In a television interview, Mr Pompeo also said China was blocking access to information and refusing to co-operate with overseas scientists trying to develop a vaccine.
“The last thing we need is more trade war,” Kit Juckes, a strategist at Société Générale said.
Futures markets tipped the S&P 500 to drop 0.5 per cent when trading begins on Wall Street later on Monday.
On Friday, the US benchmark shed 2.8 per cent after US President Donald Trump threatened to use tariffs against Beijing, escalating his attack on China over the origins of the public health crisis, and as investors assessed the corporate impact of the coronavirus pandemic after Amazon warned of higher costs to protect workers.
Analysts said that an upcoming decision in the German constitutional court on the legality of the ECB’s asset purchasing programme was also weighing on sentiment in Europe, as it could undermine the central bank’s Covid-19 response.
“The real event is the Bundesverfassung which could decide that the PSPP [asset purchasing programme] is illegal, sending the entire European periphery into a tailspin,” said Sebastien Galy, strategist at Nordea Asset Management.

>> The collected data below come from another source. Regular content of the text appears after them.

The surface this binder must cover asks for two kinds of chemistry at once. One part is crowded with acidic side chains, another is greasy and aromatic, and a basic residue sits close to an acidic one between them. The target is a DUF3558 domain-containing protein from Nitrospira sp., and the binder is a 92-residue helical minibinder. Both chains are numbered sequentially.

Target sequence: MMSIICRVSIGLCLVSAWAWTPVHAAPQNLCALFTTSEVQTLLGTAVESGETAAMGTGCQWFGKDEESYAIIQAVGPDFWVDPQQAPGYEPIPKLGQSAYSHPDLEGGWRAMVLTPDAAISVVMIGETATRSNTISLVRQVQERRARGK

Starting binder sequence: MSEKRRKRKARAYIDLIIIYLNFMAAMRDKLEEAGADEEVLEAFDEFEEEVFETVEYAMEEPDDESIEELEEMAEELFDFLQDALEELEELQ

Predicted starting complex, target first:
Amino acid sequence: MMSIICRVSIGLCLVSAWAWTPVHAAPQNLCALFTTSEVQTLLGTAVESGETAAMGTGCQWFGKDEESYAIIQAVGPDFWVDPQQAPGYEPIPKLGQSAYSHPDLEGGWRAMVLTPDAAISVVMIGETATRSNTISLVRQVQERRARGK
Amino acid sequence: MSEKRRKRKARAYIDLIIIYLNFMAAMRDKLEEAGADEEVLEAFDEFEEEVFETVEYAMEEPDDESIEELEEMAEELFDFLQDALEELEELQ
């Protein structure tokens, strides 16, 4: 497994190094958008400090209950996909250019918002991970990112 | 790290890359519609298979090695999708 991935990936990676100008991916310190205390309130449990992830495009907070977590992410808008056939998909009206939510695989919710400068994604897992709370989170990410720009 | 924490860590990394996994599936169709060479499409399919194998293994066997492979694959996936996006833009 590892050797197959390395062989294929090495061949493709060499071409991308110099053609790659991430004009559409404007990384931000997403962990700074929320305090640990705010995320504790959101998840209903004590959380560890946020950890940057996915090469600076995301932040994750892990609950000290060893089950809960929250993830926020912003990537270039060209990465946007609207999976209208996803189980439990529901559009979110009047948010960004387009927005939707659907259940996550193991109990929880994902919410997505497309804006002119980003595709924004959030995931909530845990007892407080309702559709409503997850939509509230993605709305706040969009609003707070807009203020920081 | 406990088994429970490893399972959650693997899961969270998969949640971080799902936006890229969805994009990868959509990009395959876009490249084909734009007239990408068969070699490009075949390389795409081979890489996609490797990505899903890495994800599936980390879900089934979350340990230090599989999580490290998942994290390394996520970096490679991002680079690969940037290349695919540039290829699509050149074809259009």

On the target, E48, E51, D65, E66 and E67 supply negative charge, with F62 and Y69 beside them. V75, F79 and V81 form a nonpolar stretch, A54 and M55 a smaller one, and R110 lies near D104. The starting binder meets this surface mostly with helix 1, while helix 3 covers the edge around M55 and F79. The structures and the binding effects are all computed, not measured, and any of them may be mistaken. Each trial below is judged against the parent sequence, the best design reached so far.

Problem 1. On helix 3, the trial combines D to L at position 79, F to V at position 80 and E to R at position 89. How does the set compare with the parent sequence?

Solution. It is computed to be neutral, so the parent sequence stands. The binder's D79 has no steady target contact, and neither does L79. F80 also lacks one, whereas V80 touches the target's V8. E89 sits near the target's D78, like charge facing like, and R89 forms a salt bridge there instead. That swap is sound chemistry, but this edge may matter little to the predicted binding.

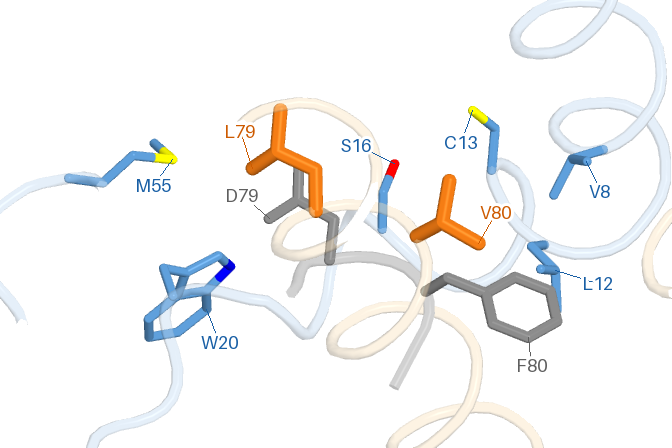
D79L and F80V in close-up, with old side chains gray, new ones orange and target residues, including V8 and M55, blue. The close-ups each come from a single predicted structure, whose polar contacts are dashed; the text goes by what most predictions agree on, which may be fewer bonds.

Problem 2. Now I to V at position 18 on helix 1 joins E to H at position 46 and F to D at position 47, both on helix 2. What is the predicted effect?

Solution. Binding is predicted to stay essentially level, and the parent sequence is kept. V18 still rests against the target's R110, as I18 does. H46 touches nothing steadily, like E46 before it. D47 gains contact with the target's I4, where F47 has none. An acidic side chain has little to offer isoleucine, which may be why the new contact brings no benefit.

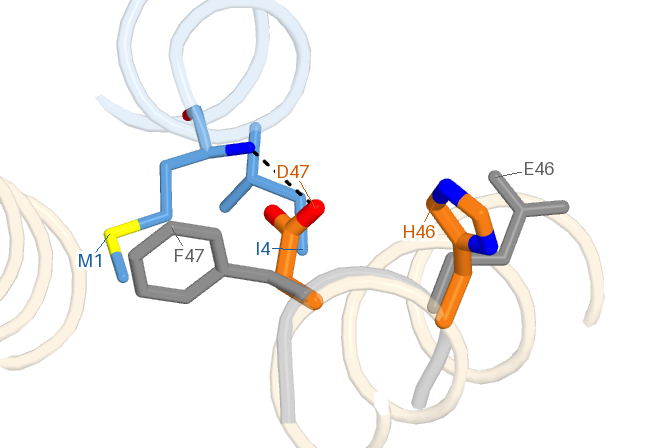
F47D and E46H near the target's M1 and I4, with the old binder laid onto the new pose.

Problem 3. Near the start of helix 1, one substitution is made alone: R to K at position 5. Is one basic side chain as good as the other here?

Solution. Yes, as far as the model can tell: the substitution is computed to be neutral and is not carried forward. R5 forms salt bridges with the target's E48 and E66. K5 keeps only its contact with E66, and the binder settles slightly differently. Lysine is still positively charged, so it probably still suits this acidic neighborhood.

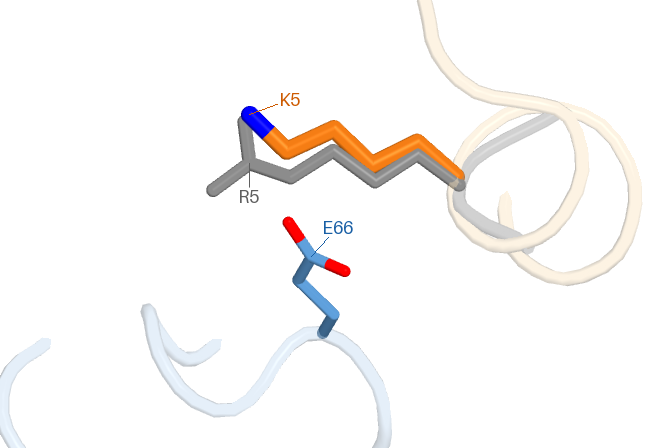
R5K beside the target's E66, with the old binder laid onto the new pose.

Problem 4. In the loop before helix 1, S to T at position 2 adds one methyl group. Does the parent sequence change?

Asian stocks fell. Hong Kong’s benchmark Hang Seng index dropped 3.8 per cent, while South Korea’s Kospi index fell 2.7 per cent. Markets in Japan and mainland China were shut for holidays.
With US-China friction re-emerging, the offshore renminbi stabilised, having earlier weakened as much as 0.3 per cent against the US dollar to Rmb7.1561 in Asian trading — the lowest level for the Chinese currency’s less regulated exchange rate in 45 days. Onshore trading, which is more tightly controlled by China’s central bank, was closed due to Monday’s holiday.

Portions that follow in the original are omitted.